> _Instructions for the task_
Start with the first line of the material. Repeat each line exactly through the one that contains "In silico complex, binder".

#### Dataset ####

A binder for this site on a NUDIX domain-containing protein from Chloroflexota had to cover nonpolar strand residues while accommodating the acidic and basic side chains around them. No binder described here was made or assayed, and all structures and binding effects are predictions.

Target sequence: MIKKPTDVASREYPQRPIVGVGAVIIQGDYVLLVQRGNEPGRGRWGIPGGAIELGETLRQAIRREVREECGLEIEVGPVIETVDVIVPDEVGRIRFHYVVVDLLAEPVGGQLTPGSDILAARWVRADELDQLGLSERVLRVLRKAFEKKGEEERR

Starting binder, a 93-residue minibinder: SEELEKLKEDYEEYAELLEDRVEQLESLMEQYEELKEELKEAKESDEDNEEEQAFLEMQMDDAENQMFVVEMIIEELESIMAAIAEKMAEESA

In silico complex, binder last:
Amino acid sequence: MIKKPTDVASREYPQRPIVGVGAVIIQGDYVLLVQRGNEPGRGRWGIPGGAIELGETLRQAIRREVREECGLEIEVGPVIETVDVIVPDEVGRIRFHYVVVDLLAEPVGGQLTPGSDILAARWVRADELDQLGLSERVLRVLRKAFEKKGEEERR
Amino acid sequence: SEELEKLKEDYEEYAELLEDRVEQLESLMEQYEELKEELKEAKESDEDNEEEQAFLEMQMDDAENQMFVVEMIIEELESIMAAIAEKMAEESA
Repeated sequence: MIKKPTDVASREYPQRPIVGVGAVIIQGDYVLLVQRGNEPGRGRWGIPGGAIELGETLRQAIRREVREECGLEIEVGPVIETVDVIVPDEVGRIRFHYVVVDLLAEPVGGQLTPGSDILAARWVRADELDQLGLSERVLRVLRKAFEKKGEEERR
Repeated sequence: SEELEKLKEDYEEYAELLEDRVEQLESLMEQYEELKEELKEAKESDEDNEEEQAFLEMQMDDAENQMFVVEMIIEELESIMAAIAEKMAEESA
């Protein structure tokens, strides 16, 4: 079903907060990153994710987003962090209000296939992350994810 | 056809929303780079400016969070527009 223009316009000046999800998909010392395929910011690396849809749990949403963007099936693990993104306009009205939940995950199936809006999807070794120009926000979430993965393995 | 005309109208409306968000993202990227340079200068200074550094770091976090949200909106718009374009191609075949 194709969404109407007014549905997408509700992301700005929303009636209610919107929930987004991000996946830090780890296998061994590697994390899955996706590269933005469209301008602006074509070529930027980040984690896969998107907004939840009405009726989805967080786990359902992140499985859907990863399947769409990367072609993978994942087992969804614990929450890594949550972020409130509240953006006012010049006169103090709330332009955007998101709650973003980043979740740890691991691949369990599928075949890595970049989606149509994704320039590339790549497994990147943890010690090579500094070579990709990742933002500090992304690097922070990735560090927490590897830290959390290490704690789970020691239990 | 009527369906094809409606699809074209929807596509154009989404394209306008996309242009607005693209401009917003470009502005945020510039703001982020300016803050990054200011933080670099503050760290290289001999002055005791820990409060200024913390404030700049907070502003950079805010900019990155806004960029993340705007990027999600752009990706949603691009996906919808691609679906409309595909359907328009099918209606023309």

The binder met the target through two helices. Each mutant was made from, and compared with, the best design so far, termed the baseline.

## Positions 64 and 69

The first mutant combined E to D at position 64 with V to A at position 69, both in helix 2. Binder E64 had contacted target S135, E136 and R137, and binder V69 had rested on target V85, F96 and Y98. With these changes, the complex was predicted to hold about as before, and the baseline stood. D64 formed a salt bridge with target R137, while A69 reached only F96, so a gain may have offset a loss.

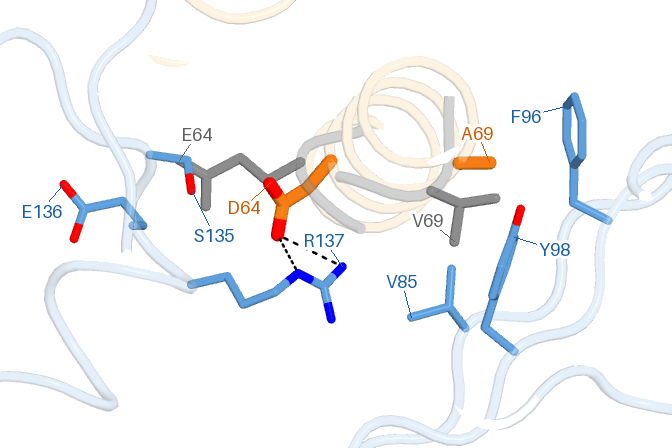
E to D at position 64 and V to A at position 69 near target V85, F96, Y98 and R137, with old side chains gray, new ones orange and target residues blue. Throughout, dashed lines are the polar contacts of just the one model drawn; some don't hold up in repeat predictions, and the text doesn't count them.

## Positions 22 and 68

####

> _Answer to this problem_
A binder for this site on a NUDIX domain-containing protein from Chloroflexota had to cover nonpolar strand residues while accommodating the acidic and basic side chains around them. No binder described here was made or assayed, and all structures and binding effects are predictions.

Target sequence: MIKKPTDVASREYPQRPIVGVGAVIIQGDYVLLVQRGNEPGRGRWGIPGGAIELGETLRQAIRREVREECGLEIEVGPVIETVDVIVPDEVGRIRFHYVVVDLLAEPVGGQLTPGSDILAARWVRADELDQLGLSERVLRVLRKAFEKKGEEERR

Starting binder, a 93-residue minibinder: SEELEKLKEDYEEYAELLEDRVEQLESLMEQYEELKEELKEAKESDEDNEEEQAFLEMQMDDAENQMFVVEMIIEELESIMAAIAEKMAEESA

In silico complex, binder last:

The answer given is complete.